● What needs to be done:
Below are some entries. Copy each line that holds the string "complex".

Segment Start: Input material

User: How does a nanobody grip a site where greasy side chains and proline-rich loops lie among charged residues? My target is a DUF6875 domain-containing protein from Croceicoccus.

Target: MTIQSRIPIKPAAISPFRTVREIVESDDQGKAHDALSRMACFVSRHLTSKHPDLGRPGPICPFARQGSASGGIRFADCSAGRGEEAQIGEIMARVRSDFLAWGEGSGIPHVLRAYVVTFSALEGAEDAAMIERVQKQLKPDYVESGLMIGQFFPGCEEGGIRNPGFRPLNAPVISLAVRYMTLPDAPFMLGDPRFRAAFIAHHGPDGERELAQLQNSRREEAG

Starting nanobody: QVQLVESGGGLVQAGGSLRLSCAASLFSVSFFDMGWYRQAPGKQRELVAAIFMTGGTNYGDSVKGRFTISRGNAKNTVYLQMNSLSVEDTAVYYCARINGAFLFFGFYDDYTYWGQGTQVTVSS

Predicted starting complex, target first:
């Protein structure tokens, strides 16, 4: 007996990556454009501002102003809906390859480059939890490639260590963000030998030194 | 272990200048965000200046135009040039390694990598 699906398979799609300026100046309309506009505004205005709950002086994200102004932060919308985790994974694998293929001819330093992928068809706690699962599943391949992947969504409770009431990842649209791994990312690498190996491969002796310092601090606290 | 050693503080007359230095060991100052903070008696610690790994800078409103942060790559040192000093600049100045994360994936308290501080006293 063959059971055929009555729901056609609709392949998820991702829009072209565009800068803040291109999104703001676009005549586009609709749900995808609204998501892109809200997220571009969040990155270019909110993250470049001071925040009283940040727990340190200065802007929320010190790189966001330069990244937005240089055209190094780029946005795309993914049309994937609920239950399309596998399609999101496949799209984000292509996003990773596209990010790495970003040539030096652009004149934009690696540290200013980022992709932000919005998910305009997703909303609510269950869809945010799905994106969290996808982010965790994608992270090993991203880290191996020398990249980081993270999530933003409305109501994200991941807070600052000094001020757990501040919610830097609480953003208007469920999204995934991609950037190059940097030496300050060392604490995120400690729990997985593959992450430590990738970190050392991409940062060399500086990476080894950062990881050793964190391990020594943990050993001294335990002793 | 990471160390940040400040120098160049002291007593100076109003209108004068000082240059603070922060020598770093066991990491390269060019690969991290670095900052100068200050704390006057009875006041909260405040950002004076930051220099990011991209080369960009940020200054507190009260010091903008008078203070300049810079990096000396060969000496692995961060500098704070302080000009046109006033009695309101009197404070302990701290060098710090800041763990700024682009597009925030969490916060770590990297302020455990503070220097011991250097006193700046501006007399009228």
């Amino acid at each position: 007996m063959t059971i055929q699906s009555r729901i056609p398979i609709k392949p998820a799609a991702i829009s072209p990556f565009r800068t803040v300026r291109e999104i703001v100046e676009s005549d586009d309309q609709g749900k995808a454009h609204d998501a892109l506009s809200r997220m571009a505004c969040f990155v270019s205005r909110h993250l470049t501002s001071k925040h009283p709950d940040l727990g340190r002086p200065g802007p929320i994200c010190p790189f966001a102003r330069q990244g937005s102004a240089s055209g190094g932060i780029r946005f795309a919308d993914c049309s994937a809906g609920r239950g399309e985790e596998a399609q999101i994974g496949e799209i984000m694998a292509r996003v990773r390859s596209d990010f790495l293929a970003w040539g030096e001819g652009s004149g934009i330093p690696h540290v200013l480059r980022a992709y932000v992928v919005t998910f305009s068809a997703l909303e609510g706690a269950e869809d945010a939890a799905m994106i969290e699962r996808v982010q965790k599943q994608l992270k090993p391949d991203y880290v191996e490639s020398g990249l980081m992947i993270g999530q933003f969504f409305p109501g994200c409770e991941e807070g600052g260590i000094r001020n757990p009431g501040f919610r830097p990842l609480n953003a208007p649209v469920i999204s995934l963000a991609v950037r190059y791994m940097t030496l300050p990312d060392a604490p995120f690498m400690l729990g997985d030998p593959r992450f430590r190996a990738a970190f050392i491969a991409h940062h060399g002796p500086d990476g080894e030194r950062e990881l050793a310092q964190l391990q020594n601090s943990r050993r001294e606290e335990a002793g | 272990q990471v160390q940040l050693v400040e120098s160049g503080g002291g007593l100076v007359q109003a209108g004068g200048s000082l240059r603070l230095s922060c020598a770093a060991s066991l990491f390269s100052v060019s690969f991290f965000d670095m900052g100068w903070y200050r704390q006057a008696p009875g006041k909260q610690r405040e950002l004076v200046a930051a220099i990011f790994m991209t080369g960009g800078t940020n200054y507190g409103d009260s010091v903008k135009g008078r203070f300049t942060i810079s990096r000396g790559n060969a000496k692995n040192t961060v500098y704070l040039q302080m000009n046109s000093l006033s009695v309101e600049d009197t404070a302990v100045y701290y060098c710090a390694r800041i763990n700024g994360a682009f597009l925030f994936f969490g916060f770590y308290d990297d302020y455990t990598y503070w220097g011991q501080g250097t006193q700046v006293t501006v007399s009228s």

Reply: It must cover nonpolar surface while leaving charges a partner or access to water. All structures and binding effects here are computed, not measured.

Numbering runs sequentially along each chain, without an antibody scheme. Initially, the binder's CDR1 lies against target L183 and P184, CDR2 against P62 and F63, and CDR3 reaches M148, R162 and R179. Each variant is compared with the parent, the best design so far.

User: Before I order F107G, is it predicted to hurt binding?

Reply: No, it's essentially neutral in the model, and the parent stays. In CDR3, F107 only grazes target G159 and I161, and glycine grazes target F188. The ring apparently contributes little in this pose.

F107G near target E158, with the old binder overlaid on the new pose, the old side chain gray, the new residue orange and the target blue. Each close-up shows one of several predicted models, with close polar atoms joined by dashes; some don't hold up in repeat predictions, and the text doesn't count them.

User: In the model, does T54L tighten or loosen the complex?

Segment End: Input material

● Response below:
Predicted starting complex, target first:
User: In the model, does T54L tighten or loosen the complex?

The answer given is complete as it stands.